Bab 13

203K 4.7K 56
                                    

“Apa hari ini matahari terbit dari barat?” tanya Fandy kepada bartender yang sedang mengocok minuman di hadapannya. Bartender itu tersenyum sambil menggeleng-gelengkan kepalanya. “Seingat saya, matahari masih terbit dari timur pagi ini. Kenapa mister menanyakan hal itu?” tanya bartender itu. Fandy meneguk martininya, “Karena sahabatku ini mau datang dan minum denganku malam ini. Hahahahaha..” Fandi tertawa riang membuat Wilson yang saat ini duduk di sebelahnya hanya tersenyum masam. “Terserah katamu..” ujar Wilson dan mereka melanjutkan berbincang ringan di salah satu bar yang terkenal eksklusif itu.

“But, seriously, buddy. Apa yang membuatmu akhirnya mau keluar dari tempurungmu?” tanya Fandy tiba-tiba. Wilson melihat sahabatnya itu, dia tahu bahwa Fandy memang dari dulu selalu mencoba untuk membuat dirinya untuk tidak ‘bersembunyi’ dari dunia dengan alasan pekerjaan.

“Tidak ada apa-apa.” Ujar Wilson singkat dan dia pun meneguk minumannya. Fandy memiringkan kepalanya, senyum liciknya tersungging jelas menandakan bahwa dia tahu kalau Wilson sedang menyembunyikan sesuatu darinya. “Come on, I know you..” goda Fandy.

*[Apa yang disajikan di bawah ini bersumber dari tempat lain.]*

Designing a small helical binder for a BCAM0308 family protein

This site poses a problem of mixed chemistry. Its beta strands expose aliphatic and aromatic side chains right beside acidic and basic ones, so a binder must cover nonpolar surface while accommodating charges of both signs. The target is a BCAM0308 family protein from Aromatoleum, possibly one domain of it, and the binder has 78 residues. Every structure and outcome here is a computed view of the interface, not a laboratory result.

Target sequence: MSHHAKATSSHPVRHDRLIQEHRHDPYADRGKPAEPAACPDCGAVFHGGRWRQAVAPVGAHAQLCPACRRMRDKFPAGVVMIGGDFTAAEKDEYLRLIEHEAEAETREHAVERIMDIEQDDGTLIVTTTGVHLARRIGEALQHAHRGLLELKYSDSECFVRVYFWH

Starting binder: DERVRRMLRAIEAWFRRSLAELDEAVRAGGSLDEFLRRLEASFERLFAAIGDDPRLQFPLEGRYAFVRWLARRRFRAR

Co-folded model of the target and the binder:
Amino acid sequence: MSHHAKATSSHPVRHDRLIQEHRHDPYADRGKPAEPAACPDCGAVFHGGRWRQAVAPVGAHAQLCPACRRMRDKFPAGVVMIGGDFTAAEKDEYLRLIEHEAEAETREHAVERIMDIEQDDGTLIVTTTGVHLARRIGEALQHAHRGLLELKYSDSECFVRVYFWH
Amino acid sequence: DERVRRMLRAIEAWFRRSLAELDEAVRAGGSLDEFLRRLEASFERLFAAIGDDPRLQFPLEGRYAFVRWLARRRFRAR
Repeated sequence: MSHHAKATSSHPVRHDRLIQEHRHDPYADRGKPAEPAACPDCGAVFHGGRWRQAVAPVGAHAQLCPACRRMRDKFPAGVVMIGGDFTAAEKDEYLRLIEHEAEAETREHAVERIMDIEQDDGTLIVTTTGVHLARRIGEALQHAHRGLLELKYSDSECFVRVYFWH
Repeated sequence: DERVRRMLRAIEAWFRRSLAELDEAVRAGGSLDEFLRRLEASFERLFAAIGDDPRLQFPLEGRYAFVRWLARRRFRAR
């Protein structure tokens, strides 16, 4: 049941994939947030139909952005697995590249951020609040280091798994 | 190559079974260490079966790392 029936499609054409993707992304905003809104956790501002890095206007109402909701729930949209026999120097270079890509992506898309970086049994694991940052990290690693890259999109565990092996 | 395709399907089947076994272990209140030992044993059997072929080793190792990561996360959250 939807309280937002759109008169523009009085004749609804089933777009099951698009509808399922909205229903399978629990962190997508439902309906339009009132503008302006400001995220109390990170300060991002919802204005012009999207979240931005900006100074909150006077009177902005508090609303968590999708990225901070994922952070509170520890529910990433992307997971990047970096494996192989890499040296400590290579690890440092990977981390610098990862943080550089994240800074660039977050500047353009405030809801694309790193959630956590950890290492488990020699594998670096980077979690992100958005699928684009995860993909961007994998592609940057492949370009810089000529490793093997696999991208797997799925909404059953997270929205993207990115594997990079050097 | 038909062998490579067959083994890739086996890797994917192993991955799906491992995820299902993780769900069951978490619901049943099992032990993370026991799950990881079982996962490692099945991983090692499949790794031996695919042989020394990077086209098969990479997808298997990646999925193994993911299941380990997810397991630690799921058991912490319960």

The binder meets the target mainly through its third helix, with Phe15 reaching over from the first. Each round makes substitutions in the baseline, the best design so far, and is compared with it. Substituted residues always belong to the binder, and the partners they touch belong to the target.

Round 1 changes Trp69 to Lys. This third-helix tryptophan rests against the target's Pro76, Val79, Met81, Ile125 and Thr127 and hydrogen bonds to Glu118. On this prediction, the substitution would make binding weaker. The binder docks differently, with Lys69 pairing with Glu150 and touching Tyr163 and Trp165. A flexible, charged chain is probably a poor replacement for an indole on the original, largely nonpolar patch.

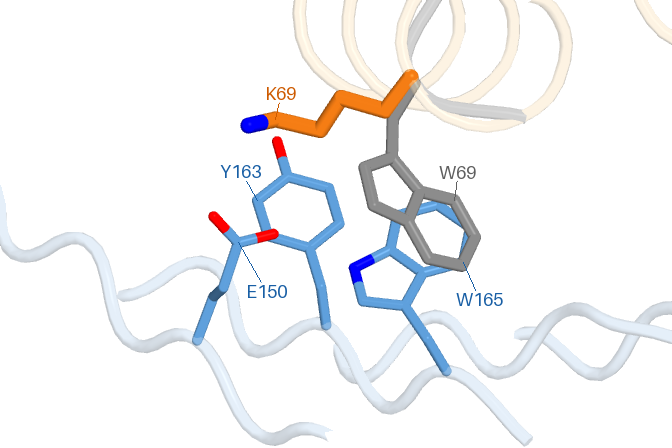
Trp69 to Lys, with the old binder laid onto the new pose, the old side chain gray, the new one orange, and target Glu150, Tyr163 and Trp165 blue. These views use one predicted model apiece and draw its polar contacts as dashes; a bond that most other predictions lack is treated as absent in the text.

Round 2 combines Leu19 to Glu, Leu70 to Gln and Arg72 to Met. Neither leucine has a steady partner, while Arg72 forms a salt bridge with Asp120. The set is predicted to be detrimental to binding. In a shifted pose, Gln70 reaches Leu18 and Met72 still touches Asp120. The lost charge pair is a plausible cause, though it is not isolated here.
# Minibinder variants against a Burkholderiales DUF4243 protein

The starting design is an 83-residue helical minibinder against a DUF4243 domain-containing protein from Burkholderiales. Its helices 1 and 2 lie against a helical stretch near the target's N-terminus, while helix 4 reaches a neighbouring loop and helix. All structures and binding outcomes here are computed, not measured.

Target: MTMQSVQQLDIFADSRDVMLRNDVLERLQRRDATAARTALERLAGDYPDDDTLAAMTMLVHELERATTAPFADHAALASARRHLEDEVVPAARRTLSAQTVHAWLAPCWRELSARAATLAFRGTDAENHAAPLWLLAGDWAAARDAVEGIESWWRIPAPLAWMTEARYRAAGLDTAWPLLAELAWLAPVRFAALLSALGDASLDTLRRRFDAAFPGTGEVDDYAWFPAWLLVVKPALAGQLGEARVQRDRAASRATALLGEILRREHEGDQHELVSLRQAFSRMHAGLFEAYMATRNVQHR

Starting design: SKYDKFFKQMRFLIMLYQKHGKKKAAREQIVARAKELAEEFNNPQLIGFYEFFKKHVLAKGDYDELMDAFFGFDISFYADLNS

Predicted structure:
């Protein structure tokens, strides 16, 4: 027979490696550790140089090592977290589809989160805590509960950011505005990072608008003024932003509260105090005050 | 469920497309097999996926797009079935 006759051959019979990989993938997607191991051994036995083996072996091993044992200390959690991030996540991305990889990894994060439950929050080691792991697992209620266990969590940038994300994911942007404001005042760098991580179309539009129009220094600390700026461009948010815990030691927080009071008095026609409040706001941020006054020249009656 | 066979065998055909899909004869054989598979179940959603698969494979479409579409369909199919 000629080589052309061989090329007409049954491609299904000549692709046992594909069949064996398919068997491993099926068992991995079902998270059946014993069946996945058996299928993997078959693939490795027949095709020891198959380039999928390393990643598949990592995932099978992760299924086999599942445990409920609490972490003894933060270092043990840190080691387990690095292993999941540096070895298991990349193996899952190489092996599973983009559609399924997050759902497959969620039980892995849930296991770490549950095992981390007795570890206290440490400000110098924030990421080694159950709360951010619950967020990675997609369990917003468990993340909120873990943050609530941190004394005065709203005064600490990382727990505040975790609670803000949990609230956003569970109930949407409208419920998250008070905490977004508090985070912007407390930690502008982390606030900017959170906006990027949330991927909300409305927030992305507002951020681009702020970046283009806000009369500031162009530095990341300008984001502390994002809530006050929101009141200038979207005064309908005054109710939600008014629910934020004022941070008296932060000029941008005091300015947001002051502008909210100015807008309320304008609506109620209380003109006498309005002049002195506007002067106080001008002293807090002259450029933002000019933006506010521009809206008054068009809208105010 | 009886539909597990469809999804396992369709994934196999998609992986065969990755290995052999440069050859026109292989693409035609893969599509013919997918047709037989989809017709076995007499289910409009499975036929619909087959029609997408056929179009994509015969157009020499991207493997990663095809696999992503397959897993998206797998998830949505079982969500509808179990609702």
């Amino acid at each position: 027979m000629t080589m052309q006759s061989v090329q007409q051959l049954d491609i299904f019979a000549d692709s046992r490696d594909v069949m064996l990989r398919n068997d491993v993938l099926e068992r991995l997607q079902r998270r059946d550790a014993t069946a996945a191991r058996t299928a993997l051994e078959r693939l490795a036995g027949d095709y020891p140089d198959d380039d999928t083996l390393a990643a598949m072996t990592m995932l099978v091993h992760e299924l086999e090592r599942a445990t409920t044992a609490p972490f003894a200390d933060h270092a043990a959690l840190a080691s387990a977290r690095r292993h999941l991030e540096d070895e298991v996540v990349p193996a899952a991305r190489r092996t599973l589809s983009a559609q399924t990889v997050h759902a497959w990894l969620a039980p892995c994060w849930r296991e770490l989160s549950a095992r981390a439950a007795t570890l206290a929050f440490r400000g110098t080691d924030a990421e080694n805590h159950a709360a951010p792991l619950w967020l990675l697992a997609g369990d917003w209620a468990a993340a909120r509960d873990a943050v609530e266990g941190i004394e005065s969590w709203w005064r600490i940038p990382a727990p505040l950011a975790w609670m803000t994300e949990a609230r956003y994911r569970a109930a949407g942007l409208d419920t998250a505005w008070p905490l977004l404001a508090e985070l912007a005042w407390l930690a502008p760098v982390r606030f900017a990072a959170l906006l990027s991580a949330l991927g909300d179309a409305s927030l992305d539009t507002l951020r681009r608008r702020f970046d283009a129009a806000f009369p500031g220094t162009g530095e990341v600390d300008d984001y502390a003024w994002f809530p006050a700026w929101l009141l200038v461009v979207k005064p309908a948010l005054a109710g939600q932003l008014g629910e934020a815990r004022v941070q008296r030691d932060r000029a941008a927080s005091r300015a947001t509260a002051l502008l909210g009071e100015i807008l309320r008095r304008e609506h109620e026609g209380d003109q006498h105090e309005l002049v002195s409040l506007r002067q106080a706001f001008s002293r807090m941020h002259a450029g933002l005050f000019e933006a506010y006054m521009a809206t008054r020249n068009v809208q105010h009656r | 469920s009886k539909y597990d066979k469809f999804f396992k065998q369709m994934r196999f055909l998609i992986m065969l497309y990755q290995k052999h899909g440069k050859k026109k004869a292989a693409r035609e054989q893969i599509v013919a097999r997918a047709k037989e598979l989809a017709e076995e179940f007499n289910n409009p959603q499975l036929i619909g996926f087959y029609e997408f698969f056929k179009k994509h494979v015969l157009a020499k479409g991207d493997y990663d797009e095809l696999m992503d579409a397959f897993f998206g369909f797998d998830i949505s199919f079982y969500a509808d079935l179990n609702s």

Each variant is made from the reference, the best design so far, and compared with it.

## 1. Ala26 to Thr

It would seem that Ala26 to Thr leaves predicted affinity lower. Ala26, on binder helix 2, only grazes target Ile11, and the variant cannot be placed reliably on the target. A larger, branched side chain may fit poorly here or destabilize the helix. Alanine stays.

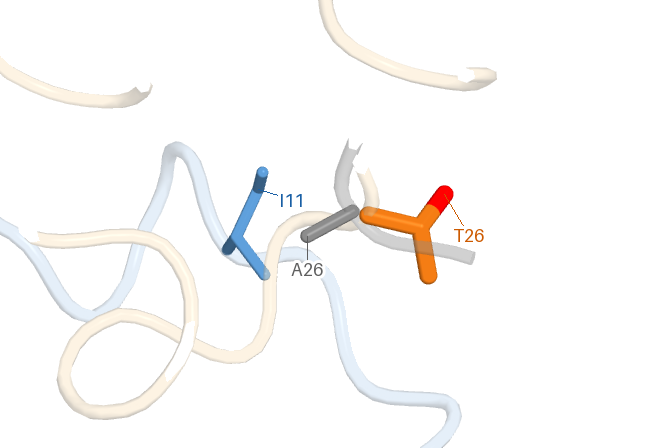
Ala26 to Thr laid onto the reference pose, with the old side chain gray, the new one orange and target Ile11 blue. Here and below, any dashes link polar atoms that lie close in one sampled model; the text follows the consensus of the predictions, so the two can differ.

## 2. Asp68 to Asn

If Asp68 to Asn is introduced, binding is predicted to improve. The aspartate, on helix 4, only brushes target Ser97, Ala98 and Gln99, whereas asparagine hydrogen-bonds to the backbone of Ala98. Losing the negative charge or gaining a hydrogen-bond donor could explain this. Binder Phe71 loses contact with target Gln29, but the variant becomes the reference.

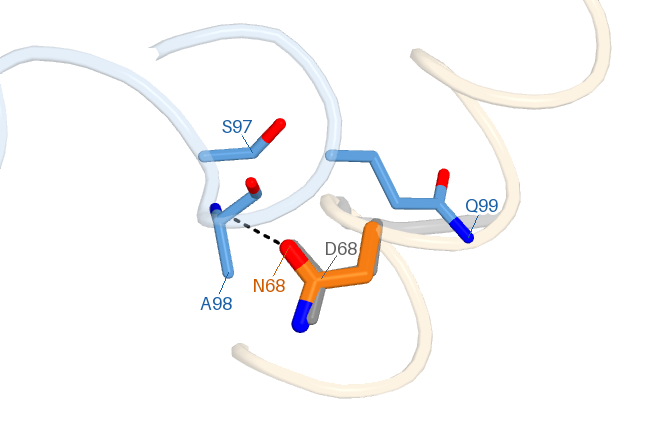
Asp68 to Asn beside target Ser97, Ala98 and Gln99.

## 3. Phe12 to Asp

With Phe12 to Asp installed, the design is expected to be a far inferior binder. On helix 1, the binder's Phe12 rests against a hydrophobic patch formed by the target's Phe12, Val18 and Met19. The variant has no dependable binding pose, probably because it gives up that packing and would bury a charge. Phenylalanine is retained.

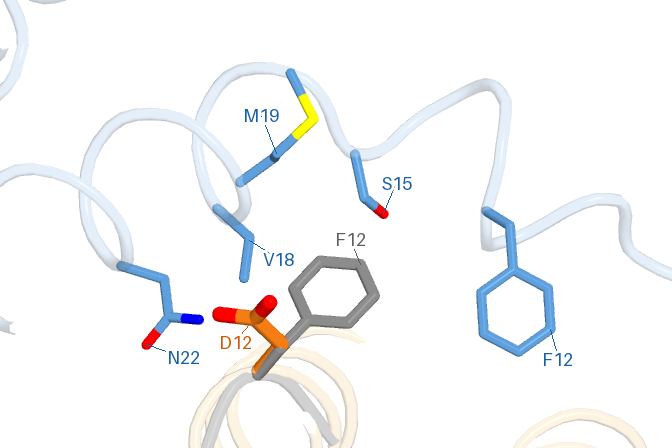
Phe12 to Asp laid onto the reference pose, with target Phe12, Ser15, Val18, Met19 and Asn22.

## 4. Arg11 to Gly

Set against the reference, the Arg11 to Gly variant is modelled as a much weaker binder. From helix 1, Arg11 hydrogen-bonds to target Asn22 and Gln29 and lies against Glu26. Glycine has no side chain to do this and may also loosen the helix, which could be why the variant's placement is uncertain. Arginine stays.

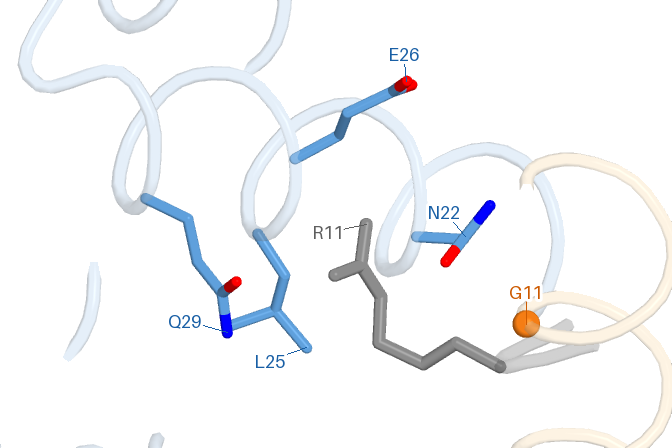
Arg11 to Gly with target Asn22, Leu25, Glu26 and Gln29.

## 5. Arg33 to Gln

Yah, Fandy benar. Fandy tahu betul tentang dirinya, mereka sudah bersahabat lama. Semenjak dia dekat dengan Livia, seperti ada sinar yang memasuki celah hatinya dan membuat sisi lain dirinya yang percaya bahwa masih ada ketulusan di dunia ini. Masih teringat dengan jelas kebahagiaan yang dia rasakan sewaktu bersama-sama dengan Livia, mereka berdua tertawa dengan lepas dan polosnya di taman hiburan kemarin. Tidak hanya itu, bercinta dengan Livia sudah membuatnya hidupnya benar-benar berubah, tidak pernah dia merasa seberhasrat itu. Melihat Livia kemarin hanya mengenakan kausnya yang kebesaran dan tanpa mengenakan pakaian dalam yang membuat puting wanita itu tercetak jelas, membuat bagian bawahnya mengeras dan berdiri, memaksanya untuk ejakulasi saat itu juga. God, Livia memang sudah benar-benar merasuki hidupnya.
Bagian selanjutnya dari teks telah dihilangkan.